Return the whole of the data exactly.

────────────────────

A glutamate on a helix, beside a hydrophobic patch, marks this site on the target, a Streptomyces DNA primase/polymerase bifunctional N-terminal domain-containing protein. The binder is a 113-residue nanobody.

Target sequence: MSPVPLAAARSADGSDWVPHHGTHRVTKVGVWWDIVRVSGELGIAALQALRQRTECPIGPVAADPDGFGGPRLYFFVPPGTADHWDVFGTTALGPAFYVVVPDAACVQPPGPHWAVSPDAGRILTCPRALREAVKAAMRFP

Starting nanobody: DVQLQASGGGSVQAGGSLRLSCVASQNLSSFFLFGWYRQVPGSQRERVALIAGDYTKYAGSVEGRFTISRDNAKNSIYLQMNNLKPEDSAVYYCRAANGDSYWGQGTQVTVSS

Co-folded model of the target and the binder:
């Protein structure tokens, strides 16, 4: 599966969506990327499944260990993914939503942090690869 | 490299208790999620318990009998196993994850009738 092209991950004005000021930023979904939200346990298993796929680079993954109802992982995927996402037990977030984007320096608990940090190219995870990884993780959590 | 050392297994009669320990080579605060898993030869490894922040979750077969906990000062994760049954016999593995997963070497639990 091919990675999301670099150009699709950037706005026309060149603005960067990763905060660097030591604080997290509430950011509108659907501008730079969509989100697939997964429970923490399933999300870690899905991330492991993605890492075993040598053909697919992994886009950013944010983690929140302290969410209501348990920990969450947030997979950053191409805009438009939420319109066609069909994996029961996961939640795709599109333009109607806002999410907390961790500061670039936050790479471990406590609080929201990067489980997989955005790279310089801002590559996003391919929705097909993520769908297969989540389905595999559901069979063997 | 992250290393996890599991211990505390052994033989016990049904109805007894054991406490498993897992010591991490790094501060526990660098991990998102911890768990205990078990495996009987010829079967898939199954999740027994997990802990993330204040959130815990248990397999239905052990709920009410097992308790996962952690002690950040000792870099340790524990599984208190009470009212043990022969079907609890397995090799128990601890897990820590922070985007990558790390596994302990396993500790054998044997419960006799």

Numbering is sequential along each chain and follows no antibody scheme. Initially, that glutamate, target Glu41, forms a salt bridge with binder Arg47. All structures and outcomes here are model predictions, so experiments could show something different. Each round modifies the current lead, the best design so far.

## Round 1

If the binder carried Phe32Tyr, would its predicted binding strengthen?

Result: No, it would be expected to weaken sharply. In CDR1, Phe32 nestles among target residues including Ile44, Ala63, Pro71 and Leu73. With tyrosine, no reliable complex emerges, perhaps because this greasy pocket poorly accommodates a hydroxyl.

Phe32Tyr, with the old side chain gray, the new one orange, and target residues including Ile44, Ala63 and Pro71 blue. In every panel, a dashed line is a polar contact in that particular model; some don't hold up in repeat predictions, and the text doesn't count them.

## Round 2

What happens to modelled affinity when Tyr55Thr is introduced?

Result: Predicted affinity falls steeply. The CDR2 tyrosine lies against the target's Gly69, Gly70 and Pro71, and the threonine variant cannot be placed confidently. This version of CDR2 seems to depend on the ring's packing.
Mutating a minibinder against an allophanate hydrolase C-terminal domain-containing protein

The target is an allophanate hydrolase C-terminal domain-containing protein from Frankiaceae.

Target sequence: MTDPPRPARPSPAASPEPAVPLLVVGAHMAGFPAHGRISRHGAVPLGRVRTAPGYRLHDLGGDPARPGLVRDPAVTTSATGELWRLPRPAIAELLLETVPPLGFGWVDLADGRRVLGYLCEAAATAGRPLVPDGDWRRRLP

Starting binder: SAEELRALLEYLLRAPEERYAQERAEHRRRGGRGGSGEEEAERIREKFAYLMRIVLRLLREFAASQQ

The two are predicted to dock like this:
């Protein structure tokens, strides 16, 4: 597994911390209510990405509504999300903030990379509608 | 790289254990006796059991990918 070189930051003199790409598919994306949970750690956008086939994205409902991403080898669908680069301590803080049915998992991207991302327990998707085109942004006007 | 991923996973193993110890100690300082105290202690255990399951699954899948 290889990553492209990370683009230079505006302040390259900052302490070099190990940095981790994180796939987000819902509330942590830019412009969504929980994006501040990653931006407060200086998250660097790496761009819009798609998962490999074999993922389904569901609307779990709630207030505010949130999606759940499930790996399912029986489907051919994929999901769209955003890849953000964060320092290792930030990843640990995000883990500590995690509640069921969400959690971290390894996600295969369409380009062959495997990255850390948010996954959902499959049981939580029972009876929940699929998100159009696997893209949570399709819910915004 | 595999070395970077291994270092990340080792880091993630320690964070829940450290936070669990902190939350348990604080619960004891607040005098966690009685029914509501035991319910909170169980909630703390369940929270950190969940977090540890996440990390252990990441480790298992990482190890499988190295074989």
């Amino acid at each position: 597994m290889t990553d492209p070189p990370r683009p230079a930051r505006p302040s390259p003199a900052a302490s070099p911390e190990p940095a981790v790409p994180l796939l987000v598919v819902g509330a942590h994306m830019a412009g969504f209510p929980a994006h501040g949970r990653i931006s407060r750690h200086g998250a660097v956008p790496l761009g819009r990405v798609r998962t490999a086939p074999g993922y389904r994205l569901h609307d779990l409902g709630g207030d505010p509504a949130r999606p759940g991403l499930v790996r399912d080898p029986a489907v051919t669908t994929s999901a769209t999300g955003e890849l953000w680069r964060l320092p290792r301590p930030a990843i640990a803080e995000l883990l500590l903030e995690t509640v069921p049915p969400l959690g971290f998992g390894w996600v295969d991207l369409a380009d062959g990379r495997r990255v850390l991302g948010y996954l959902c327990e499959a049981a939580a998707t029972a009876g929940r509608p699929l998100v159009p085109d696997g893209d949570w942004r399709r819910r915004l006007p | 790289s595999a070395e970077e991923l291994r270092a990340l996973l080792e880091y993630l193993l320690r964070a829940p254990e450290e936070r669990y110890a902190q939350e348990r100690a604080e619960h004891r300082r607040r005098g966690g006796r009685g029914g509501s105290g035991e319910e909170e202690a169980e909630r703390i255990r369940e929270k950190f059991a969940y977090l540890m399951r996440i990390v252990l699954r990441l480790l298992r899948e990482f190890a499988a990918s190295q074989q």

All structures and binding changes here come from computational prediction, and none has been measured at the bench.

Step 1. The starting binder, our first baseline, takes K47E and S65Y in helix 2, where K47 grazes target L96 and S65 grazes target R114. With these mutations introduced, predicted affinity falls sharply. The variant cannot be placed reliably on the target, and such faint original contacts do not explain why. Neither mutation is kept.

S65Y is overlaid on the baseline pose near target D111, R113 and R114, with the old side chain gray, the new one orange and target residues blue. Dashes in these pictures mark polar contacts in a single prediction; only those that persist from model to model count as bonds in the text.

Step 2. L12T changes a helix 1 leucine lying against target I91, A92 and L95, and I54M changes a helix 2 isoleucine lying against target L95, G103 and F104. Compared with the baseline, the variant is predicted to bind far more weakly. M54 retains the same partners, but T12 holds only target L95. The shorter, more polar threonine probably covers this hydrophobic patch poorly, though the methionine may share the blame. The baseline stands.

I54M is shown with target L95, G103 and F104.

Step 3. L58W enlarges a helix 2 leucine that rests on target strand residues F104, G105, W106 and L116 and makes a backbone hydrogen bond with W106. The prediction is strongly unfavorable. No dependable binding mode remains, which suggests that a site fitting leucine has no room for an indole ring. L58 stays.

────────────────────

Exercise response
A glutamate on a helix, beside a hydrophobic patch, marks this site on the target, a Streptomyces DNA primase/polymerase bifunctional N-terminal domain-containing protein. The binder is a 113-residue nanobody.

Target sequence: MSPVPLAAARSADGSDWVPHHGTHRVTKVGVWWDIVRVSGELGIAALQALRQRTECPIGPVAADPDGFGGPRLYFFVPPGTADHWDVFGTTALGPAFYVVVPDAACVQPPGPHWAVSPDAGRILTCPRALREAVKAAMRFP

Starting nanobody: DVQLQASGGGSVQAGGSLRLSCVASQNLSSFFLFGWYRQVPGSQRERVALIAGDYTKYAGSVEGRFTISRDNAKNSIYLQMNNLKPEDSAVYYCRAANGDSYWGQGTQVTVSS

Co-folded model of the target and the binder:
């Protein structure tokens, strides 16, 4: 599966969506990327499944260990993914939503942090690869 | 490299208790999620318990009998196993994850009738 092209991950004005000021930023979904939200346990298993796929680079993954109802992982995927996402037990977030984007320096608990940090190219995870990884993780959590 | 050392297994009669320990080579605060898993030869490894922040979750077969906990000062994760049954016999593995997963070497639990 091919990675999301670099150009699709950037706005026309060149603005960067990763905060660097030591604080997290509430950011509108659907501008730079969509989100697939997964429970923490399933999300870690899905991330492991993605890492075993040598053909697919992994886009950013944010983690929140302290969410209501348990920990969450947030997979950053191409805009438009939420319109066609069909994996029961996961939640795709599109333009109607806002999410907390961790500061670039936050790479471990406590609080929201990067489980997989955005790279310089801002590559996003391919929705097909993520769908297969989540389905595999559901069979063997 | 992250290393996890599991211990505390052994033989016990049904109805007894054991406490498993897992010591991490790094501060526990660098991990998102911890768990205990078990495996009987010829079967898939199954999740027994997990802990993330204040959130815990248990397999239905052990709920009410097992308790996962952690002690950040000792870099340790524990599984208190009470009212043990022969079907609890397995090799128990601890897990820590922070985007990558790390596994302990396993500790054998044997419960006799």

Numbering is sequential along each chain and follows no antibody scheme. Initially, that glutamate, target Glu41, forms a salt bridge with binder Arg47. All structures and outcomes here are model predictions, so experiments could show something different. Each round modifies the current lead, the best design so far.

## Round 1

If the binder carried Phe32Tyr, would its predicted binding strengthen?

Result: No, it would be expected to weaken sharply. In CDR1, Phe32 nestles among target residues including Ile44, Ala63, Pro71 and Leu73. With tyrosine, no reliable complex emerges, perhaps because this greasy pocket poorly accommodates a hydroxyl.

Phe32Tyr, with the old side chain gray, the new one orange, and target residues including Ile44, Ala63 and Pro71 blue. In every panel, a dashed line is a polar contact in that particular model; some don't hold up in repeat predictions, and the text doesn't count them.

## Round 2

What happens to modelled affinity when Tyr55Thr is introduced?

Result: Predicted affinity falls steeply. The CDR2 tyrosine lies against the target's Gly69, Gly70 and Pro71, and the threonine variant cannot be placed confidently. This version of CDR2 seems to depend on the ring's packing.
Mutating a minibinder against an allophanate hydrolase C-terminal domain-containing protein

The target is an allophanate hydrolase C-terminal domain-containing protein from Frankiaceae.

Target sequence: MTDPPRPARPSPAASPEPAVPLLVVGAHMAGFPAHGRISRHGAVPLGRVRTAPGYRLHDLGGDPARPGLVRDPAVTTSATGELWRLPRPAIAELLLETVPPLGFGWVDLADGRRVLGYLCEAAATAGRPLVPDGDWRRRLP

Starting binder: SAEELRALLEYLLRAPEERYAQERAEHRRRGGRGGSGEEEAERIREKFAYLMRIVLRLLREFAASQQ

The two are predicted to dock like this:
């Protein structure tokens, strides 16, 4: 597994911390209510990405509504999300903030990379509608 | 790289254990006796059991990918 070189930051003199790409598919994306949970750690956008086939994205409902991403080898669908680069301590803080049915998992991207991302327990998707085109942004006007 | 991923996973193993110890100690300082105290202690255990399951699954899948 290889990553492209990370683009230079505006302040390259900052302490070099190990940095981790994180796939987000819902509330942590830019412009969504929980994006501040990653931006407060200086998250660097790496761009819009798609998962490999074999993922389904569901609307779990709630207030505010949130999606759940499930790996399912029986489907051919994929999901769209955003890849953000964060320092290792930030990843640990995000883990500590995690509640069921969400959690971290390894996600295969369409380009062959495997990255850390948010996954959902499959049981939580029972009876929940699929998100159009696997893209949570399709819910915004 | 595999070395970077291994270092990340080792880091993630320690964070829940450290936070669990902190939350348990604080619960004891607040005098966690009685029914509501035991319910909170169980909630703390369940929270950190969940977090540890996440990390252990990441480790298992990482190890499988190295074989």
């Amino acid at each position: 597994m290889t990553d492209p070189p990370r683009p230079a930051r505006p302040s390259p003199a900052a302490s070099p911390e190990p940095a981790v790409p994180l796939l987000v598919v819902g509330a942590h994306m830019a412009g969504f209510p929980a994006h501040g949970r990653i931006s407060r750690h200086g998250a660097v956008p790496l761009g819009r990405v798609r998962t490999a086939p074999g993922y389904r994205l569901h609307d779990l409902g709630g207030d505010p509504a949130r999606p759940g991403l499930v790996r399912d080898p029986a489907v051919t669908t994929s999901a769209t999300g955003e890849l953000w680069r964060l320092p290792r301590p930030a990843i640990a803080e995000l883990l500590l903030e995690t509640v069921p049915p969400l959690g971290f998992g390894w996600v295969d991207l369409a380009d062959g990379r495997r990255v850390l991302g948010y996954l959902c327990e499959a049981a939580a998707t029972a009876g929940r509608p699929l998100v159009p085109d696997g893209d949570w942004r399709r819910r915004l006007p | 790289s595999a070395e970077e991923l291994r270092a990340l996973l080792e880091y993630l193993l320690r964070a829940p254990e450290e936070r669990y110890a902190q939350e348990r100690a604080e619960h004891r300082r607040r005098g966690g006796r009685g029914g509501s105290g035991e319910e909170e202690a169980e909630r703390i255990r369940e929270k950190f059991a969940y977090l540890m399951r996440i990390v252990l699954r990441l480790l298992r899948e990482f190890a499988a990918s190295q074989q």

All structures and binding changes here come from computational prediction, and none has been measured at the bench.

Step 1. The starting binder, our first baseline, takes K47E and S65Y in helix 2, where K47 grazes target L96 and S65 grazes target R114. With these mutations introduced, predicted affinity falls sharply. The variant cannot be placed reliably on the target, and such faint original contacts do not explain why. Neither mutation is kept.

S65Y is overlaid on the baseline pose near target D111, R113 and R114, with the old side chain gray, the new one orange and target residues blue. Dashes in these pictures mark polar contacts in a single prediction; only those that persist from model to model count as bonds in the text.

Step 2. L12T changes a helix 1 leucine lying against target I91, A92 and L95, and I54M changes a helix 2 isoleucine lying against target L95, G103 and F104. Compared with the baseline, the variant is predicted to bind far more weakly. M54 retains the same partners, but T12 holds only target L95. The shorter, more polar threonine probably covers this hydrophobic patch poorly, though the methionine may share the blame. The baseline stands.

I54M is shown with target L95, G103 and F104.

Step 3. L58W enlarges a helix 2 leucine that rests on target strand residues F104, G105, W106 and L116 and makes a backbone hydrogen bond with W106. The prediction is strongly unfavorable. No dependable binding mode remains, which suggests that a site fitting leucine has no room for an indole ring. L58 stays.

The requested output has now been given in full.